Current evidence suggests an analgesic role for the spinal cord action of general anesthetics; however, the cellular population and intracellular mechanisms underlying anti-visceral pain by general anesthetics still remain unclear. It is known that visceral nociceptive signals are transmited via post-synaptic dorsal column (PSDC) and spinothalamic tract (STT) neuronal pathways and that the PSDC pathway plays a major role in visceral nociception. Animal studies report that persistent changes including nociception-associated molecular expression (e.g. neurokinin-1 (NK-1) receptors) and activation of signal transduction cascades (such as the protein kinase A [PKA]-c-AMP-responsive element binding [CREB] cascade)-in spinal PSDC neurons are observed following visceral pain stimulation.
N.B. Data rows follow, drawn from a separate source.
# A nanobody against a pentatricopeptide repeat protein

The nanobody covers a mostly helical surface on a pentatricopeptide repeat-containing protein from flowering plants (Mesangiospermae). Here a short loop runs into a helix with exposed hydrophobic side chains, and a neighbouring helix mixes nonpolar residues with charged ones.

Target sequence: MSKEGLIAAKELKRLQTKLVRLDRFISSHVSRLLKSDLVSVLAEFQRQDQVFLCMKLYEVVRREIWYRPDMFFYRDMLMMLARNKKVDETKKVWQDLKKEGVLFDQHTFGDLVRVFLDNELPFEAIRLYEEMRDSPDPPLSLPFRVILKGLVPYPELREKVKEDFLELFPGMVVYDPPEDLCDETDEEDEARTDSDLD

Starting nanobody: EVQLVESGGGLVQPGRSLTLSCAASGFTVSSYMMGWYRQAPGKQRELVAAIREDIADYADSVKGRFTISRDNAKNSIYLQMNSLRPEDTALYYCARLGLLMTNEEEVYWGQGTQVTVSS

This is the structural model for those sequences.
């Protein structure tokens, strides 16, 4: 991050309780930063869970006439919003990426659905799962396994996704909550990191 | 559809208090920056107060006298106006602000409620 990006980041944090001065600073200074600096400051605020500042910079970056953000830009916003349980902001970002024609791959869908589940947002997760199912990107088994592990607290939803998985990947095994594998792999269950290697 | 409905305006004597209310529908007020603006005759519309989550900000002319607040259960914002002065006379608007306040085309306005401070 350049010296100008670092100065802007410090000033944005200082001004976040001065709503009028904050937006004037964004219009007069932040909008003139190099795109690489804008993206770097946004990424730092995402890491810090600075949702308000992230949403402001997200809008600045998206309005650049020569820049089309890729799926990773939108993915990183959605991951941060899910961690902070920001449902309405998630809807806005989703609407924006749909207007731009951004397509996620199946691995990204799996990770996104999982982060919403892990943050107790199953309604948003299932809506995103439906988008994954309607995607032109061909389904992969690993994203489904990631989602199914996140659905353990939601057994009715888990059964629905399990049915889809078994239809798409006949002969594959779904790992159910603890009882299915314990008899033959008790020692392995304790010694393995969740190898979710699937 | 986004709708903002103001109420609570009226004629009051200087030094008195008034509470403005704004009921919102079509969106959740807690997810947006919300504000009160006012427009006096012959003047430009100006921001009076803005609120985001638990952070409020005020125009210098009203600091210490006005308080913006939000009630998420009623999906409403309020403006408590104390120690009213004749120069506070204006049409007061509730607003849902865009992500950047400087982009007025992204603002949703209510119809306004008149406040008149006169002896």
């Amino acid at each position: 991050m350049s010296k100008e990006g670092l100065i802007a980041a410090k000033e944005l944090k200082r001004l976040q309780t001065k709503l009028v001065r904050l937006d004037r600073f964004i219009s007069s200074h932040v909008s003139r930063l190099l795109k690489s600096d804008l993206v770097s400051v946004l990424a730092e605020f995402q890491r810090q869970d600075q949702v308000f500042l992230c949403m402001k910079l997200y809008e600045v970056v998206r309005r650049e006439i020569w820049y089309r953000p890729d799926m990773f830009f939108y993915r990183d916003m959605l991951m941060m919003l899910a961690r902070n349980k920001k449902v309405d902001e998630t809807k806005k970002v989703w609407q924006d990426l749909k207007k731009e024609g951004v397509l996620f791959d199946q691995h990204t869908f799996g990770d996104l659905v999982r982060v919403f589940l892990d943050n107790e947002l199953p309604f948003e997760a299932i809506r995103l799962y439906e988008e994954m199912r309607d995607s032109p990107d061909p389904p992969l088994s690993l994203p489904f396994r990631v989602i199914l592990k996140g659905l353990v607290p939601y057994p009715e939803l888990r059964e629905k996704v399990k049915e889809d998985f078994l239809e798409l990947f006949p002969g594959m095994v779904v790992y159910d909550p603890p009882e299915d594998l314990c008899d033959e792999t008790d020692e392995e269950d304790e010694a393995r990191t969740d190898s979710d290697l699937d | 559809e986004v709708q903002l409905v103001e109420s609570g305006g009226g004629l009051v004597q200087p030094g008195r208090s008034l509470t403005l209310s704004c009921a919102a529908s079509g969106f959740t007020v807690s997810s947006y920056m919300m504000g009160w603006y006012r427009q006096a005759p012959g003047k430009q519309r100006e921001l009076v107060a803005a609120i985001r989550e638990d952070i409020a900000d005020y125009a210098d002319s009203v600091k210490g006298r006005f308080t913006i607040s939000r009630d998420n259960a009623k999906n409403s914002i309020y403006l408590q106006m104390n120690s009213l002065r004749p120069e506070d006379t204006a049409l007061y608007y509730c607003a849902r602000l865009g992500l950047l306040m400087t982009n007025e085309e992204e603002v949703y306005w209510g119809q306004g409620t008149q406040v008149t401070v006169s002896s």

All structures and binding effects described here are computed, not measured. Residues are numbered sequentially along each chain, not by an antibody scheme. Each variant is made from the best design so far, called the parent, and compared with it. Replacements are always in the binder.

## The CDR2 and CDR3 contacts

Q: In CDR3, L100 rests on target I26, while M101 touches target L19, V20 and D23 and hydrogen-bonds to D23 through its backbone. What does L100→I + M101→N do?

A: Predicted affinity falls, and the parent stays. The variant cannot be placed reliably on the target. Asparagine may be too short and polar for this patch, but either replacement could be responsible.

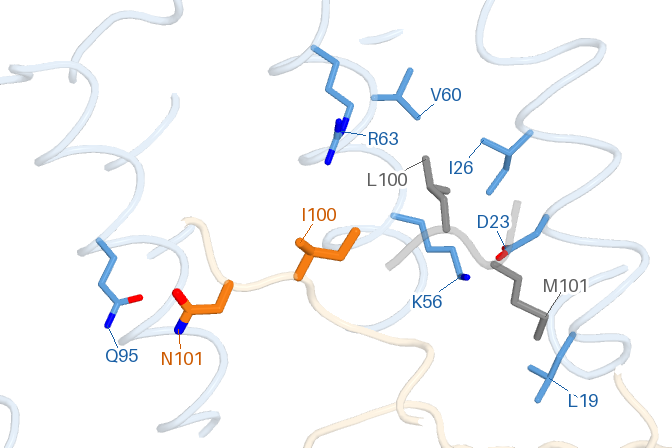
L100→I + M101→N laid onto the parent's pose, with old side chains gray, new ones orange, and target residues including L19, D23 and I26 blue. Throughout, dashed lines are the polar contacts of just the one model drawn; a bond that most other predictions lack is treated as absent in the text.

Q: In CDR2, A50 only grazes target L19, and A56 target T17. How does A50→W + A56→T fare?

The clinical practice of interruption of the spinal PSDC pathway in patients with cancer pain further supports a role of this group of neurons in the development and maintenance of visceral pain. We propose the hypothesis that general anesthetics might affect critical molecular targets such as NK-1 and glutamate receptors, as well as intracellular signaling by CaM kinase II, protein kinase C (PKC), PKA, and MAP kinase cascades in PSDC neurons, which contribute to the neurotransmission of visceral pain signaling. This would help elucidate the mechanism of antivisceral nociception by general anesthetics at the cellular and molecular levels and aid in development of novel therapeutic strategies to improve clinical management of visceral pain.